她闭上眼,用力地咬了一下嘴唇,血丝从嘴角流出。她睁开眼时,眼前的一切,又是在她的房间中,眼前的原玲珑正摇晃着她的肩膀,一脸关切焦急地问道:“大姐,大姐,你怎么了?”
夜迦终于能看清事物,看着原玲珑道:“我也不知道,刚刚像是出现了幻觉一般,却不知为何会如此?”
原玲珑赶紧握着绢子为她擦拭嘴角,“大姐,你都流血了。”
夜迦笑道:“不妨事。”她闻到空气中有一股模糊得几乎不存在的怪味。她还知道,原玲珑的师父曾是以蛊毒成名。
元宵城一条最是繁华的街道上,一处露天茶肆开在一个小巷子转出来的地方,很少有人记得清,这间茶肆是从何时开始开在这里的。卖茶的是个老头,此刻他正拎着一壶滚开的水,为刚到的客官沏上一杯热茶。天已在转凉,但喝热茶的人,却是不多。
看去是一位二十五六岁的年轻男子,打扮朴素,更兼一身的风尘仆仆,许是远来。尽管很少有人留意到,他黑色的鞋面上,却是纤尘不染的。那张满面风尘的脸,却是格外英俊,让人不由相信,哪怕此人此刻是个乞丐,穿着一身粗陋脏污的衣裳,只要脸还是干干净净的,那同样吸引人。
这男子的眼睛并非纯黑,瞳色中透着几分金棕,但这一点同样很少有人留意到,因为他通常都是略低着头,一副只想着埋头赶路的模样。
他低头吹开了浮在水面的茶叶,耳中是火烧开了水的声音,茶水从桌子上滴落的声音,脚步声,车马行进声,人们杂乱的话语声。周围所有的声音,一一入耳。听着听着,他英俊的脸上露出了一个笑容。
当一名侍女打扮的姑娘出现在他面前时,正是他笑容最亮眼的时候。这侍女拉开挨着他那一方的凳子坐下,在他手臂上毫不客气地拍了一下,“别笑了,想勾引谁呢?”
男子看了她一眼,端着茶盏笑道:“这儿只有你一位美女,你说我勾引谁?”
“得了吧,就你这种大叔,给我万八千影水玉什么的,姑且才能考虑一下。”女子斜着眼不屑地道。
“我有这么老么?”男子摸着自己的下巴,不相信地道。
“少贫嘴,这次来是什么事?计划何时开始?准备到什么程度了?”女子笑着道,眼中却尽是严肃。
“就快了,我们终于要等到了,此刻只缺了一样阵眼的替代之物,长老们已经在想尽办法弄到手,少则一月,多则四五个月,想必就会有音讯。

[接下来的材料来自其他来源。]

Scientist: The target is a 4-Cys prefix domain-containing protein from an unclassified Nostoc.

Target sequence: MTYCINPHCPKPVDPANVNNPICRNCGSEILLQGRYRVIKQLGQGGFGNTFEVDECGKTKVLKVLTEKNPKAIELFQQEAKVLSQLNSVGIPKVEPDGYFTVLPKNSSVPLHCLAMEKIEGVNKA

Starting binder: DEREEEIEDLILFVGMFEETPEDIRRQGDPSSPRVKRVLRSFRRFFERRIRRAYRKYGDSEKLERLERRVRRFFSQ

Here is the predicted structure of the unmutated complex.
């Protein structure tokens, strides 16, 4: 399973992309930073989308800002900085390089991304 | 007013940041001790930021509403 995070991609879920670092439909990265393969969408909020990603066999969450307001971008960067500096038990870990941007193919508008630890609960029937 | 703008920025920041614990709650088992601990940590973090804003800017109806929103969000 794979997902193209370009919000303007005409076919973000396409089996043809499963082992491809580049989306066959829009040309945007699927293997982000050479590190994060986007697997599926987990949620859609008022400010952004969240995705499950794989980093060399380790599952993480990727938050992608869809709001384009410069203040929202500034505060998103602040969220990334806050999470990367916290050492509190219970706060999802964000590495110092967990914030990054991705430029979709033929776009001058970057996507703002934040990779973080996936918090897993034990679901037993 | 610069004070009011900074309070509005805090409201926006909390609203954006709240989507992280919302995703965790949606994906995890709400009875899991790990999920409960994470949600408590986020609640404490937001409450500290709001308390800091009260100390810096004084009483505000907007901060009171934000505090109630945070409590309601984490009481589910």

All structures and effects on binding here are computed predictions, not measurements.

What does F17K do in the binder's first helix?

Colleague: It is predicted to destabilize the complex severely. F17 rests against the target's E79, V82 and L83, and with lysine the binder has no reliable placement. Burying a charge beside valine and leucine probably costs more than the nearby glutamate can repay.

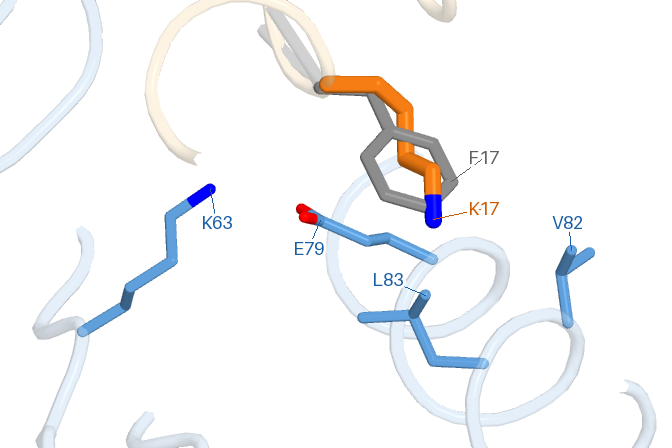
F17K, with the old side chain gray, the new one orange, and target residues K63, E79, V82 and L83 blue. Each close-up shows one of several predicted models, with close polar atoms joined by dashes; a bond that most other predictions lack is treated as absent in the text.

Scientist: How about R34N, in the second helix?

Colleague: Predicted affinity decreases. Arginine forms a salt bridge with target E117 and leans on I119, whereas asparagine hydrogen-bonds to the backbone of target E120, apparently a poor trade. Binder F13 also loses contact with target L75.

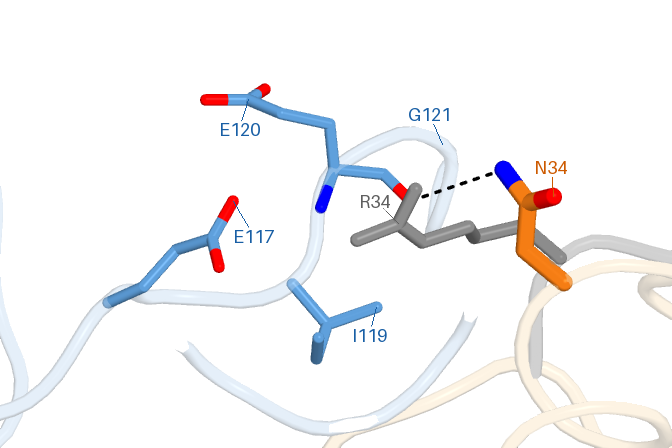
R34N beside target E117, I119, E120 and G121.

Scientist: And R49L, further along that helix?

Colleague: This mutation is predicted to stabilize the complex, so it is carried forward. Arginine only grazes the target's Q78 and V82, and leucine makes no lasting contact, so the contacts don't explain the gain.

”男子亦笑着道,眼中划过道道精光。
“是什么东西?说不定原家有呢?”女子道。
“至少六千年的火焰赤晶,可有?”男子带着几分期待地道。
女子有些失望地摇了摇头。
“算了,这样的宝贝,也不指望这么个小家族能有。”男子亦有些失望地叹道。
“你这次来,没遇到什么危险吧?”女子道。
“哼,想追到我,也不想想这里是什么地方,就算是……”他说到这里猛地顿住了,极灵之力扩散至更宽广的范围,确认了没有可疑之处,才继续低声道,“就算是那三个老货亲临,只怕也比我强不了多少,难得也有他们无法撼动的东西,真是快哉!”
女子白了他一眼,“你还没说,这次来的任务是什么?有给我的指令么?”女子道。
“让我们都别轻举妄动,在这里等着,等到东西到手了,我们就作为内应,你那边的路线可都打探清楚了?”男子道。

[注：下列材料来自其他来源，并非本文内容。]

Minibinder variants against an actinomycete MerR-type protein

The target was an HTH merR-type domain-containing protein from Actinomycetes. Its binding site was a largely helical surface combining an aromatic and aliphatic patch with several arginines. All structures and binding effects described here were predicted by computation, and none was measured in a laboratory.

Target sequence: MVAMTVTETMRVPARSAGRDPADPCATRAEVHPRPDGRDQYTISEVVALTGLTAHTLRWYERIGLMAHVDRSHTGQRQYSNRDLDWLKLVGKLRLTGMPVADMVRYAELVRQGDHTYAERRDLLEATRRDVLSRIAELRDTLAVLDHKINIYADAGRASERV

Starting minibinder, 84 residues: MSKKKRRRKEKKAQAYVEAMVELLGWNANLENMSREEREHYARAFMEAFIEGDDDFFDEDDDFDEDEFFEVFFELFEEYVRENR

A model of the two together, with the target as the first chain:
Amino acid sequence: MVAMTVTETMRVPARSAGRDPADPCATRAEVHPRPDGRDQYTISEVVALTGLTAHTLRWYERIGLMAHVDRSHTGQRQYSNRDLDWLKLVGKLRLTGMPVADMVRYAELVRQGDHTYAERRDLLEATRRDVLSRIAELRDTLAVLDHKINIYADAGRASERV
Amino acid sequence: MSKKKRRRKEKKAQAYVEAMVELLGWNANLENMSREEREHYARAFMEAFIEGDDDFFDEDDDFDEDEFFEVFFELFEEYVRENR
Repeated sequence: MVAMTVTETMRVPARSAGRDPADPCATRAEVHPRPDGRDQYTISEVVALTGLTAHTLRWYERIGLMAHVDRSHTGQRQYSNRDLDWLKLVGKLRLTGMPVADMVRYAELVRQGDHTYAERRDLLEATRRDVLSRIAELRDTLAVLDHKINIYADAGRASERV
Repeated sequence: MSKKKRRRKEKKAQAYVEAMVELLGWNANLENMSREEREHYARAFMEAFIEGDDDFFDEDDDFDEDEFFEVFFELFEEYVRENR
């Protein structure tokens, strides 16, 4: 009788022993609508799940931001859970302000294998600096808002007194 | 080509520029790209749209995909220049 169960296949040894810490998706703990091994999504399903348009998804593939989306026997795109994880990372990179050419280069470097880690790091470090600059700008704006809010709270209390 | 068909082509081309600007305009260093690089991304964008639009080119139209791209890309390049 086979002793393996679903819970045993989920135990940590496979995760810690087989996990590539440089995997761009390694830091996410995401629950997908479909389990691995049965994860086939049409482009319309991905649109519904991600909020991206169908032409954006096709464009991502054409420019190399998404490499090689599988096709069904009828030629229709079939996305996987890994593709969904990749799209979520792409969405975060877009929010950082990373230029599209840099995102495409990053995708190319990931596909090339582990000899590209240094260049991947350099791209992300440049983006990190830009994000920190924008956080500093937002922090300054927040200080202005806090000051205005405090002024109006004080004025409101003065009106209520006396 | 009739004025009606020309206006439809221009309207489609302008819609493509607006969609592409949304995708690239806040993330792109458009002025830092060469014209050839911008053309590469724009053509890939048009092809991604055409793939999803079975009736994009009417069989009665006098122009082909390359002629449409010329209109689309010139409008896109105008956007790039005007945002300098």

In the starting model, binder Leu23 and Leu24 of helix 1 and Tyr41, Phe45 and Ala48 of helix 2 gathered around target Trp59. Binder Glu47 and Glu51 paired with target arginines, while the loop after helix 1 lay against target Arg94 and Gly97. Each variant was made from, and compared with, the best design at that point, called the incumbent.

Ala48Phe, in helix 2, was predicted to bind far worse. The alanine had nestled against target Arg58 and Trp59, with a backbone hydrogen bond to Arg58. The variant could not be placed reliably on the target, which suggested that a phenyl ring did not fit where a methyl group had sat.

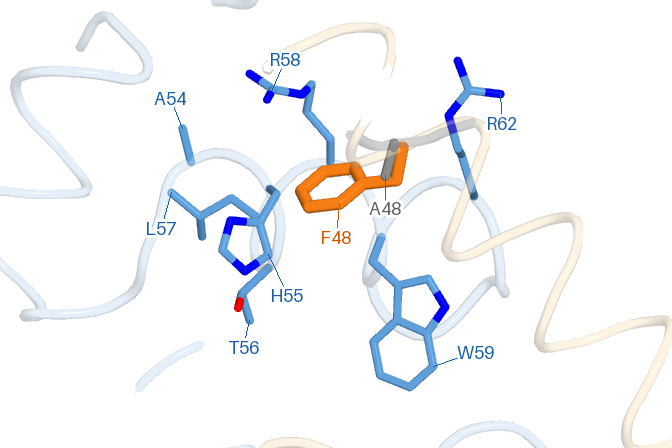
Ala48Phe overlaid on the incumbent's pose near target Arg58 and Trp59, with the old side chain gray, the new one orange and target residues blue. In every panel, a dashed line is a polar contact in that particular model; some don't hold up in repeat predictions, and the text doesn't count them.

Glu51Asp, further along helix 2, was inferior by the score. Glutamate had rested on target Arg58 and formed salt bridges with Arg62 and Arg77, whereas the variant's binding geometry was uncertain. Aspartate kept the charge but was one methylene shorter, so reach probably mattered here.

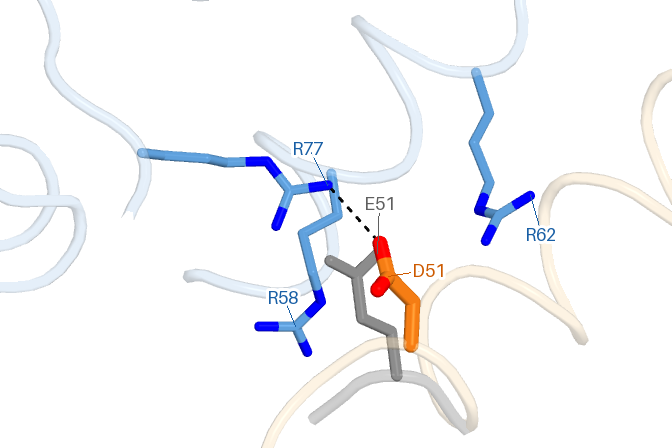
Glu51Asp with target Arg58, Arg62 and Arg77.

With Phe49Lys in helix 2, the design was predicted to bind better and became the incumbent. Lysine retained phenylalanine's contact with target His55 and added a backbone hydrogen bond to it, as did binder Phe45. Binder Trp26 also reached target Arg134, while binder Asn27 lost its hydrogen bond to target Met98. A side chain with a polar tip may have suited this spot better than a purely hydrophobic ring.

“嗯,没有问题,到时我会提前安排妥当。”说着她呼出了一口气,似有些紧张,“这一次,纵然是我等形神俱灭,也不容有失!”
男子闻言,低头看着杯子里浮浮沉沉的茶叶,低声道:“对,不容有失!”他刚一这么说完,眉眼便凝了凝,似听到了什么动静,立时抬起头来道,“你快走。”
女子并不慌张,只是语速极快地问道:“是谁?”
“不知道,不过此时越小心越好,不管是不是冲着我们来的,你走吧。”
女子点了点头,她并不担心他是否能脱身,相信他的能耐,于是她不再犹豫,提起带出来的篮子,不一会儿就消失了踪影。
男子重新坐好,继续悠闲地喝茶,他方才听见了街头上传来的兵刃断裂之声,而且不止一声,是四声,四件材质不错的兵刃同时断裂。随即引起了人群的骚动,并且吵嚷声在朝着茶肆的方向靠近。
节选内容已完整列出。